**ACTIVITY**
The records below hold pictures; please leave those out and retype the rest exactly.

Items from a data source:
-=-=-=-=-
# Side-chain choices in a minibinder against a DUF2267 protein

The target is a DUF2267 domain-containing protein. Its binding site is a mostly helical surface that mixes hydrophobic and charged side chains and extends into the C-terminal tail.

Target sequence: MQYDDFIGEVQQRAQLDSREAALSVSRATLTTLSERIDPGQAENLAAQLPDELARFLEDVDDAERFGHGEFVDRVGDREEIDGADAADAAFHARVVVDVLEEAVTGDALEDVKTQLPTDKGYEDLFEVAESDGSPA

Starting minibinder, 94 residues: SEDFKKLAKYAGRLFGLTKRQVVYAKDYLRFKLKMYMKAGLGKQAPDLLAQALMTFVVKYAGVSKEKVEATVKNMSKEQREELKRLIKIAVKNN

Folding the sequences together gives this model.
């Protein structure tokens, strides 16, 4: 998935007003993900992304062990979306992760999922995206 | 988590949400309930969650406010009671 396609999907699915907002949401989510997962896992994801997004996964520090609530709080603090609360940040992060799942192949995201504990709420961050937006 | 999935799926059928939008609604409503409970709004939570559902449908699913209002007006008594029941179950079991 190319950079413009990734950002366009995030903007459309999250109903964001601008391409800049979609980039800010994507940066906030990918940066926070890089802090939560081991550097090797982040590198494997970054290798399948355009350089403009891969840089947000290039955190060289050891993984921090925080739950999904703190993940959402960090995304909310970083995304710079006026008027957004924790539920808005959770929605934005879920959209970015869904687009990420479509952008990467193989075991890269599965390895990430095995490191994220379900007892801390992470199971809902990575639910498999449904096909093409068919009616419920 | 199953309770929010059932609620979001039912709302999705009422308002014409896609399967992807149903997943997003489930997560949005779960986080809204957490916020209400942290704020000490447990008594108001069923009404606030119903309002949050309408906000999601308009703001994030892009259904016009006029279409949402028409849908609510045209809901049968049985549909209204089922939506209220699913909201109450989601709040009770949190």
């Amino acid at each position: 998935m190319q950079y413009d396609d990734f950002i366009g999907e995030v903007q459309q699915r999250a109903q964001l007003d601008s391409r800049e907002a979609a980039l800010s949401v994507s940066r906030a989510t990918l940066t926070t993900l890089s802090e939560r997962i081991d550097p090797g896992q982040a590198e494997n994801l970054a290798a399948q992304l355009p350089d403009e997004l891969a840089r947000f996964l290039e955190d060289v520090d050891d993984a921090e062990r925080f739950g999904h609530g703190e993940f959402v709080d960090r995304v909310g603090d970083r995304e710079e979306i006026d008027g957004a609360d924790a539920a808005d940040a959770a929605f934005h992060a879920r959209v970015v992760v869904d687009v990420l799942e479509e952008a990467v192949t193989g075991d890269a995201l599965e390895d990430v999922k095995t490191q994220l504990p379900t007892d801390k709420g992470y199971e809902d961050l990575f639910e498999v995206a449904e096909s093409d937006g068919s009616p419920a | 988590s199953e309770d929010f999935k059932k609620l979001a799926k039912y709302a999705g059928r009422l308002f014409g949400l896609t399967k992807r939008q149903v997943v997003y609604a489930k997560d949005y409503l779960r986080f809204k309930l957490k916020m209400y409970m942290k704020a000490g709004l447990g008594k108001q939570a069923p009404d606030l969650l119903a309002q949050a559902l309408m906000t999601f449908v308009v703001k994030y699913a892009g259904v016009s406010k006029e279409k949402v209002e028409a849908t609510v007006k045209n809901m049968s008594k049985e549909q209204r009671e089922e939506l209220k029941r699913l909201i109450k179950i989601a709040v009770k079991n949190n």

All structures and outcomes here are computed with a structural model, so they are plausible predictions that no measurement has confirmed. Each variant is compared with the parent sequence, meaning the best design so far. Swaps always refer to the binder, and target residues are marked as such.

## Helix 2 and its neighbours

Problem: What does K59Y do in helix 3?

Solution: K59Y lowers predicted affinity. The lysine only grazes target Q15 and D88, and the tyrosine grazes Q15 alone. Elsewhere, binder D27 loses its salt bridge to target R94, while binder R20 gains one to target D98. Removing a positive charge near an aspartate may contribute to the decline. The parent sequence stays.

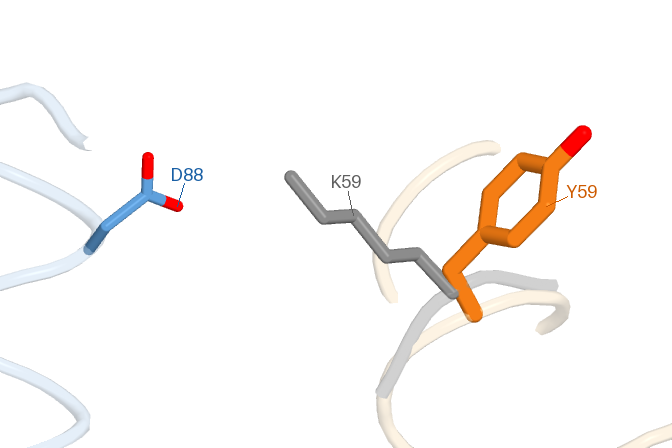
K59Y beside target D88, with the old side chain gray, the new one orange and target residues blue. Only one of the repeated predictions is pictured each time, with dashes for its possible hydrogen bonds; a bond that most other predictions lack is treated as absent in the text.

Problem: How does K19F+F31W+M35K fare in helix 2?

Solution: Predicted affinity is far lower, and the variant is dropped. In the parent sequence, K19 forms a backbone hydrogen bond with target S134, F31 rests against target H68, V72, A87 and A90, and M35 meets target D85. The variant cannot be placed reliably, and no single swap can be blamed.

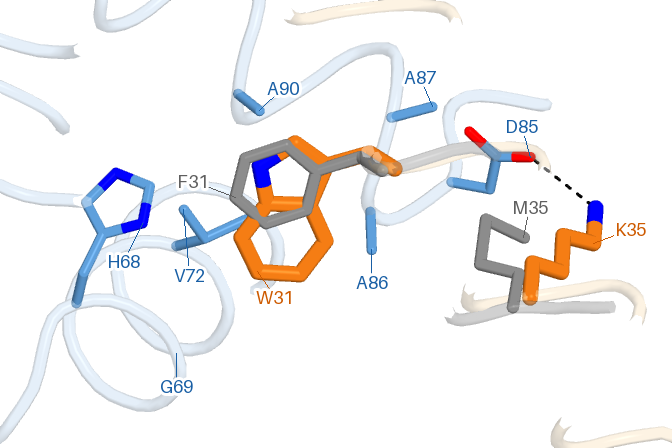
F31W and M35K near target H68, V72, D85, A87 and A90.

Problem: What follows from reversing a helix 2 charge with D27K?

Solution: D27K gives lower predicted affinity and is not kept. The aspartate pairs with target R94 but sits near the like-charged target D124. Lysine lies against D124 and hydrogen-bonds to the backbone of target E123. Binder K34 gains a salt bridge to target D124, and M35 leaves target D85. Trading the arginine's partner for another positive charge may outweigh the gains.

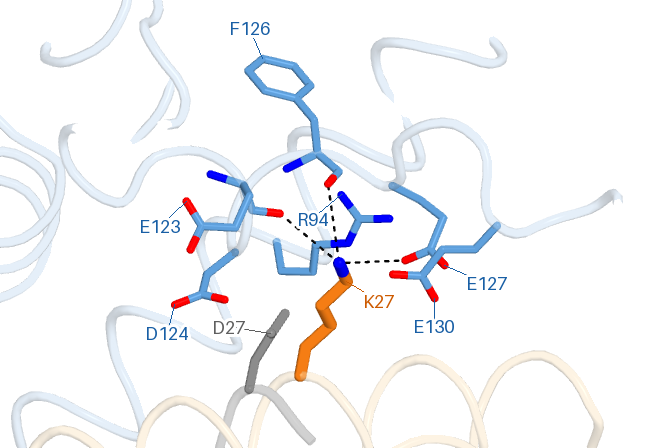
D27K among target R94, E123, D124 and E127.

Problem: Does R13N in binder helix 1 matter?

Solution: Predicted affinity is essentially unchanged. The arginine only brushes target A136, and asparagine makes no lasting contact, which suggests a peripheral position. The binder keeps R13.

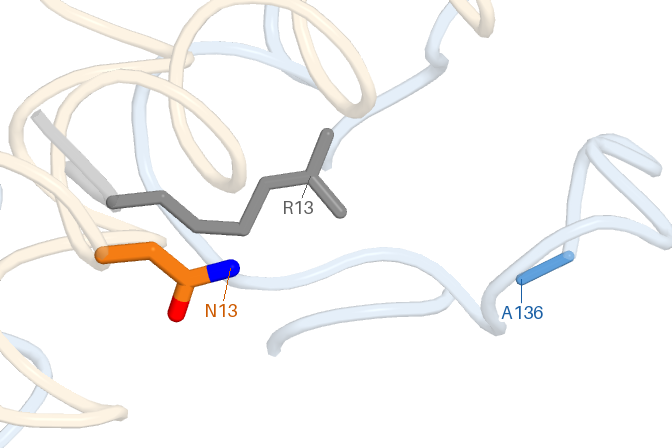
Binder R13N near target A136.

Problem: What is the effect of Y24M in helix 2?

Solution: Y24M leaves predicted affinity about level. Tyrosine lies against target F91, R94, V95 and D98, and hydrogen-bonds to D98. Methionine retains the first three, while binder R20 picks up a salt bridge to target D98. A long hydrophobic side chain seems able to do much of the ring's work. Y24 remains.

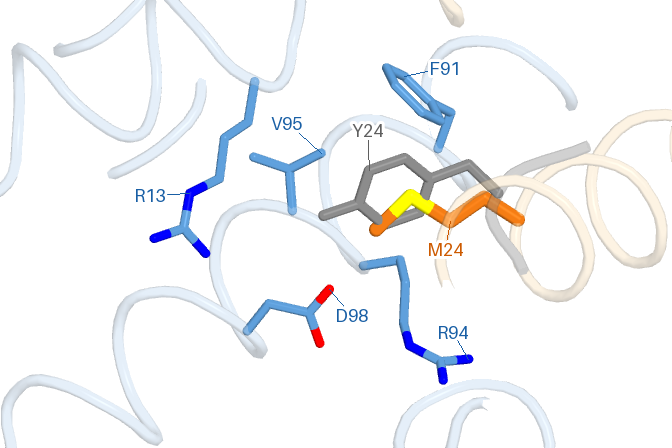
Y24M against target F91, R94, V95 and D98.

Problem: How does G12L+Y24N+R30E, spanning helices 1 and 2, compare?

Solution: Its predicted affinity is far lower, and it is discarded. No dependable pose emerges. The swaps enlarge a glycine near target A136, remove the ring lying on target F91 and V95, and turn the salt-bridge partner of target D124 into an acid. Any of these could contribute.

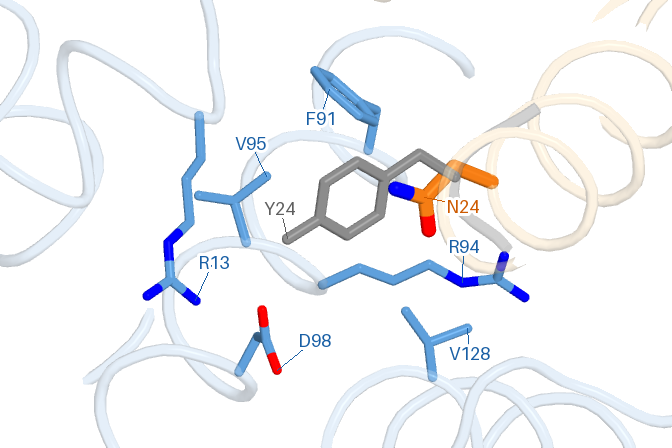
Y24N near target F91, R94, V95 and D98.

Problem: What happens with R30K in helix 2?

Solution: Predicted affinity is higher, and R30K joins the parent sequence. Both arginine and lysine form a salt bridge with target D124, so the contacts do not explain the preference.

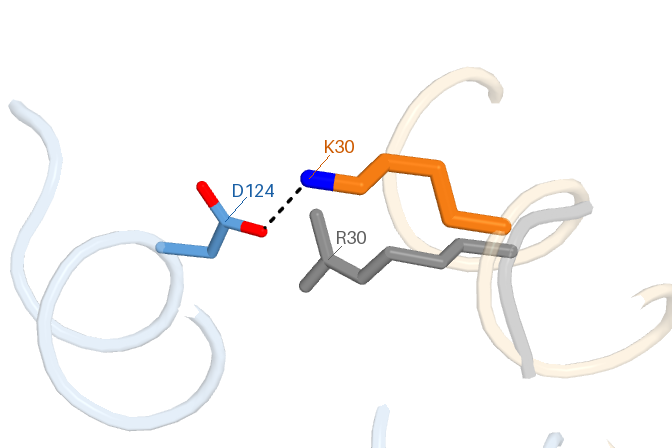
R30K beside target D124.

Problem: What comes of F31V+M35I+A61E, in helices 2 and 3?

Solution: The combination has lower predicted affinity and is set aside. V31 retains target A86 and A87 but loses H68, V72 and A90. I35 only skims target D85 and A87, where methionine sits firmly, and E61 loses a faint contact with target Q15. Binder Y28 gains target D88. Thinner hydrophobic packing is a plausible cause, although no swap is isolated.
-=-=-=-=-
**SOLUTION TO THE PROBLEM**
# Side-chain choices in a minibinder against a DUF2267 protein

The target is a DUF2267 domain-containing protein. Its binding site is a mostly helical surface that mixes hydrophobic and charged side chains and extends into the C-terminal tail.

Target sequence: MQYDDFIGEVQQRAQLDSREAALSVSRATLTTLSERIDPGQAENLAAQLPDELARFLEDVDDAERFGHGEFVDRVGDREEIDGADAADAAFHARVVVDVLEEAVTGDALEDVKTQLPTDKGYEDLFEVAESDGSPA

Starting minibinder, 94 residues: SEDFKKLAKYAGRLFGLTKRQVVYAKDYLRFKLKMYMKAGLGKQAPDLLAQALMTFVVKYAGVSKEKVEATVKNMSKEQREELKRLIKIAVKNN

Folding the sequences together gives this model.
């Protein structure tokens, strides 16, 4: 998935007003993900992304062990979306992760999922995206 | 988590949400309930969650406010009671 396609999907699915907002949401989510997962896992994801997004996964520090609530709080603090609360940040992060799942192949995201504990709420961050937006 | 999935799926059928939008609604409503409970709004939570559902449908699913209002007006008594029941179950079991 190319950079413009990734950002366009995030903007459309999250109903964001601008391409800049979609980039800010994507940066906030990918940066926070890089802090939560081991550097090797982040590198494997970054290798399948355009350089403009891969840089947000290039955190060289050891993984921090925080739950999904703190993940959402960090995304909310970083995304710079006026008027957004924790539920808005959770929605934005879920959209970015869904687009990420479509952008990467193989075991890269599965390895990430095995490191994220379900007892801390992470199971809902990575639910498999449904096909093409068919009616419920 | 199953309770929010059932609620979001039912709302999705009422308002014409896609399967992807149903997943997003489930997560949005779960986080809204957490916020209400942290704020000490447990008594108001069923009404606030119903309002949050309408906000999601308009703001994030892009259904016009006029279409949402028409849908609510045209809901049968049985549909209204089922939506209220699913909201109450989601709040009770949190």
């Amino acid at each position: 998935m190319q950079y413009d396609d990734f950002i366009g999907e995030v903007q459309q699915r999250a109903q964001l007003d601008s391409r800049e907002a979609a980039l800010s949401v994507s940066r906030a989510t990918l940066t926070t993900l890089s802090e939560r997962i081991d550097p090797g896992q982040a590198e494997n994801l970054a290798a399948q992304l355009p350089d403009e997004l891969a840089r947000f996964l290039e955190d060289v520090d050891d993984a921090e062990r925080f739950g999904h609530g703190e993940f959402v709080d960090r995304v909310g603090d970083r995304e710079e979306i006026d008027g957004a609360d924790a539920a808005d940040a959770a929605f934005h992060a879920r959209v970015v992760v869904d687009v990420l799942e479509e952008a990467v192949t193989g075991d890269a995201l599965e390895d990430v999922k095995t490191q994220l504990p379900t007892d801390k709420g992470y199971e809902d961050l990575f639910e498999v995206a449904e096909s093409d937006g068919s009616p419920a | 988590s199953e309770d929010f999935k059932k609620l979001a799926k039912y709302a999705g059928r009422l308002f014409g949400l896609t399967k992807r939008q149903v997943v997003y609604a489930k997560d949005y409503l779960r986080f809204k309930l957490k916020m209400y409970m942290k704020a000490g709004l447990g008594k108001q939570a069923p009404d606030l969650l119903a309002q949050a559902l309408m906000t999601f449908v308009v703001k994030y699913a892009g259904v016009s406010k006029e279409k949402v209002e028409a849908t609510v007006k045209n809901m049968s008594k049985e549909q209204r009671e089922e939506l209220k029941r699913l909201i109450k179950i989601a709040v009770k079991n949190n």

All structures and outcomes here are computed with a structural model, so they are plausible predictions that no measurement has confirmed. Each variant is compared with the parent sequence, meaning the best design so far. Swaps always refer to the binder, and target residues are marked as such.

## Helix 2 and its neighbours

Problem: What does K59Y do in helix 3?

Solution: K59Y lowers predicted affinity. The lysine only grazes target Q15 and D88, and the tyrosine grazes Q15 alone. Elsewhere, binder D27 loses its salt bridge to target R94, while binder R20 gains one to target D98. Removing a positive charge near an aspartate may contribute to the decline. The parent sequence stays.

K59Y beside target D88, with the old side chain gray, the new one orange and target residues blue. Only one of the repeated predictions is pictured each time, with dashes for its possible hydrogen bonds; a bond that most other predictions lack is treated as absent in the text.

Problem: How does K19F+F31W+M35K fare in helix 2?

Solution: Predicted affinity is far lower, and the variant is dropped. In the parent sequence, K19 forms a backbone hydrogen bond with target S134, F31 rests against target H68, V72, A87 and A90, and M35 meets target D85. The variant cannot be placed reliably, and no single swap can be blamed.

F31W and M35K near target H68, V72, D85, A87 and A90.

Problem: What follows from reversing a helix 2 charge with D27K?

Solution: D27K gives lower predicted affinity and is not kept. The aspartate pairs with target R94 but sits near the like-charged target D124. Lysine lies against D124 and hydrogen-bonds to the backbone of target E123. Binder K34 gains a salt bridge to target D124, and M35 leaves target D85. Trading the arginine's partner for another positive charge may outweigh the gains.

D27K among target R94, E123, D124 and E127.

Problem: Does R13N in binder helix 1 matter?

Solution: Predicted affinity is essentially unchanged. The arginine only brushes target A136, and asparagine makes no lasting contact, which suggests a peripheral position. The binder keeps R13.

Binder R13N near target A136.

Problem: What is the effect of Y24M in helix 2?

Solution: Y24M leaves predicted affinity about level. Tyrosine lies against target F91, R94, V95 and D98, and hydrogen-bonds to D98. Methionine retains the first three, while binder R20 picks up a salt bridge to target D98. A long hydrophobic side chain seems able to do much of the ring's work. Y24 remains.

Y24M against target F91, R94, V95 and D98.

Problem: How does G12L+Y24N+R30E, spanning helices 1 and 2, compare?

Solution: Its predicted affinity is far lower, and it is discarded. No dependable pose emerges. The swaps enlarge a glycine near target A136, remove the ring lying on target F91 and V95, and turn the salt-bridge partner of target D124 into an acid. Any of these could contribute.

Y24N near target F91, R94, V95 and D98.

Problem: What happens with R30K in helix 2?

Solution: Predicted affinity is higher, and R30K joins the parent sequence. Both arginine and lysine form a salt bridge with target D124, so the contacts do not explain the preference.

R30K beside target D124.

Problem: What comes of F31V+M35I+A61E, in helices 2 and 3?

Solution: The combination has lower predicted affinity and is set aside. V31 retains target A86 and A87 but loses H68, V72 and A90. I35 only skims target D85 and A87, where methionine sits firmly, and E61 loses a faint contact with target Q15. Binder Y28 gains target D88. Thinner hydrophobic packing is a plausible cause, although no swap is isolated.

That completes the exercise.